§ **Exercise description**
In the entries below, count the lines holding "that". Reply with the number only.

§ **Entries provided**

#####

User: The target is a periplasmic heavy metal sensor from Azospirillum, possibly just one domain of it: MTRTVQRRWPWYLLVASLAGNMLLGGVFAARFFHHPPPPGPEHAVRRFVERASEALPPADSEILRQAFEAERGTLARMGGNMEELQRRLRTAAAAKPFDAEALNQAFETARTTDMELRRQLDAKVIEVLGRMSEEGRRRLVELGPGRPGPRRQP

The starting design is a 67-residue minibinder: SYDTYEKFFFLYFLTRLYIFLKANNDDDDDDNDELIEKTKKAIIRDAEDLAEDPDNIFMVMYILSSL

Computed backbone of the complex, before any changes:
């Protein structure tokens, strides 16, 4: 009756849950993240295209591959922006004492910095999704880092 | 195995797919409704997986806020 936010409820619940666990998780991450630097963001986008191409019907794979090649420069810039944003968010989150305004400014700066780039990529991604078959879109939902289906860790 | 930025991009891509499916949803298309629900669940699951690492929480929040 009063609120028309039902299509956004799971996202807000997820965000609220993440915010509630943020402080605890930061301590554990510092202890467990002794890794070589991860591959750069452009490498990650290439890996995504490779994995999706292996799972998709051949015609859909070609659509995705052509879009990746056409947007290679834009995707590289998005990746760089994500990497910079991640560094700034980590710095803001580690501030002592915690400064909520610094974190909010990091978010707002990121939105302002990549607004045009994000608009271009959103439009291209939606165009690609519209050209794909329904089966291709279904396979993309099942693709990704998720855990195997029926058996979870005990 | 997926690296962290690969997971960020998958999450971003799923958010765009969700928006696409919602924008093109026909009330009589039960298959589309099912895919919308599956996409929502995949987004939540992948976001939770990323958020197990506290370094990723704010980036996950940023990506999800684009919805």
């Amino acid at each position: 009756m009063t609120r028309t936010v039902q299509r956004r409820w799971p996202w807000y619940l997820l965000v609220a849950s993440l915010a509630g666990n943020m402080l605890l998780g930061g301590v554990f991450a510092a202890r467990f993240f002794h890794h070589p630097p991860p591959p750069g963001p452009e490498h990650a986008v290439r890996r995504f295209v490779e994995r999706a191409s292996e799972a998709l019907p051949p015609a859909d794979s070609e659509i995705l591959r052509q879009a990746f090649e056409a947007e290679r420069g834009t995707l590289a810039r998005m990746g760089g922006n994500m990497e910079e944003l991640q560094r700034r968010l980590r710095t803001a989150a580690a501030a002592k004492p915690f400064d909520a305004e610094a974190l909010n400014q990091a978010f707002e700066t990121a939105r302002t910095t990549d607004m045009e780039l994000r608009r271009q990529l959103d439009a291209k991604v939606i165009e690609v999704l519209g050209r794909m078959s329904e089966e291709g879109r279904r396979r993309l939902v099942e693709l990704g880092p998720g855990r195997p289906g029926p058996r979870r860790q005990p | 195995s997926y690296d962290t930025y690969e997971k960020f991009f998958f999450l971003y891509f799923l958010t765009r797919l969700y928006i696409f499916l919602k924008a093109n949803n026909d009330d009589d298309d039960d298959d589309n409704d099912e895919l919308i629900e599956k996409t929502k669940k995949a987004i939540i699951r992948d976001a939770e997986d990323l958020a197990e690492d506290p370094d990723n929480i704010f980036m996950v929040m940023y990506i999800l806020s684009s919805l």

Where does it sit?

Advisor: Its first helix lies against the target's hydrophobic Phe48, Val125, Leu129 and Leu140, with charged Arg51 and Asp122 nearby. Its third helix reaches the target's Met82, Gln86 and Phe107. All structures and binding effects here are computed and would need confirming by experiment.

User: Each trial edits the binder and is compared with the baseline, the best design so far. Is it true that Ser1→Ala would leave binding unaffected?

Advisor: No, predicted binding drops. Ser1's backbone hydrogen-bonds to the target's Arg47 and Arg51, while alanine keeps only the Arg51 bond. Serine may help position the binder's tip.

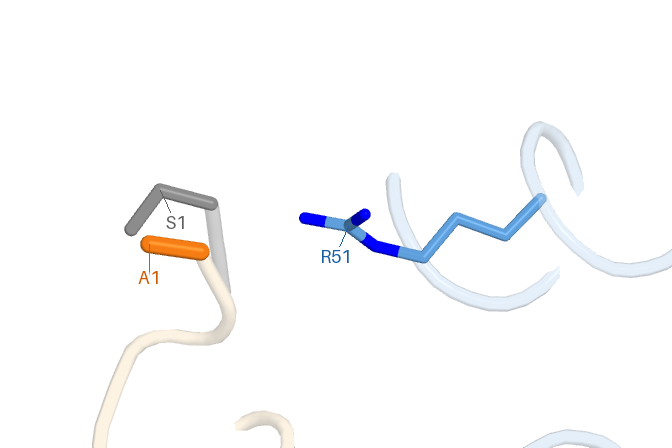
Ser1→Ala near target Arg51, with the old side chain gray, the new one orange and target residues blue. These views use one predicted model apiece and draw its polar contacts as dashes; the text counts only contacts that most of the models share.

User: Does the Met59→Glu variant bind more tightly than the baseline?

#####

§ **Output for this task**
2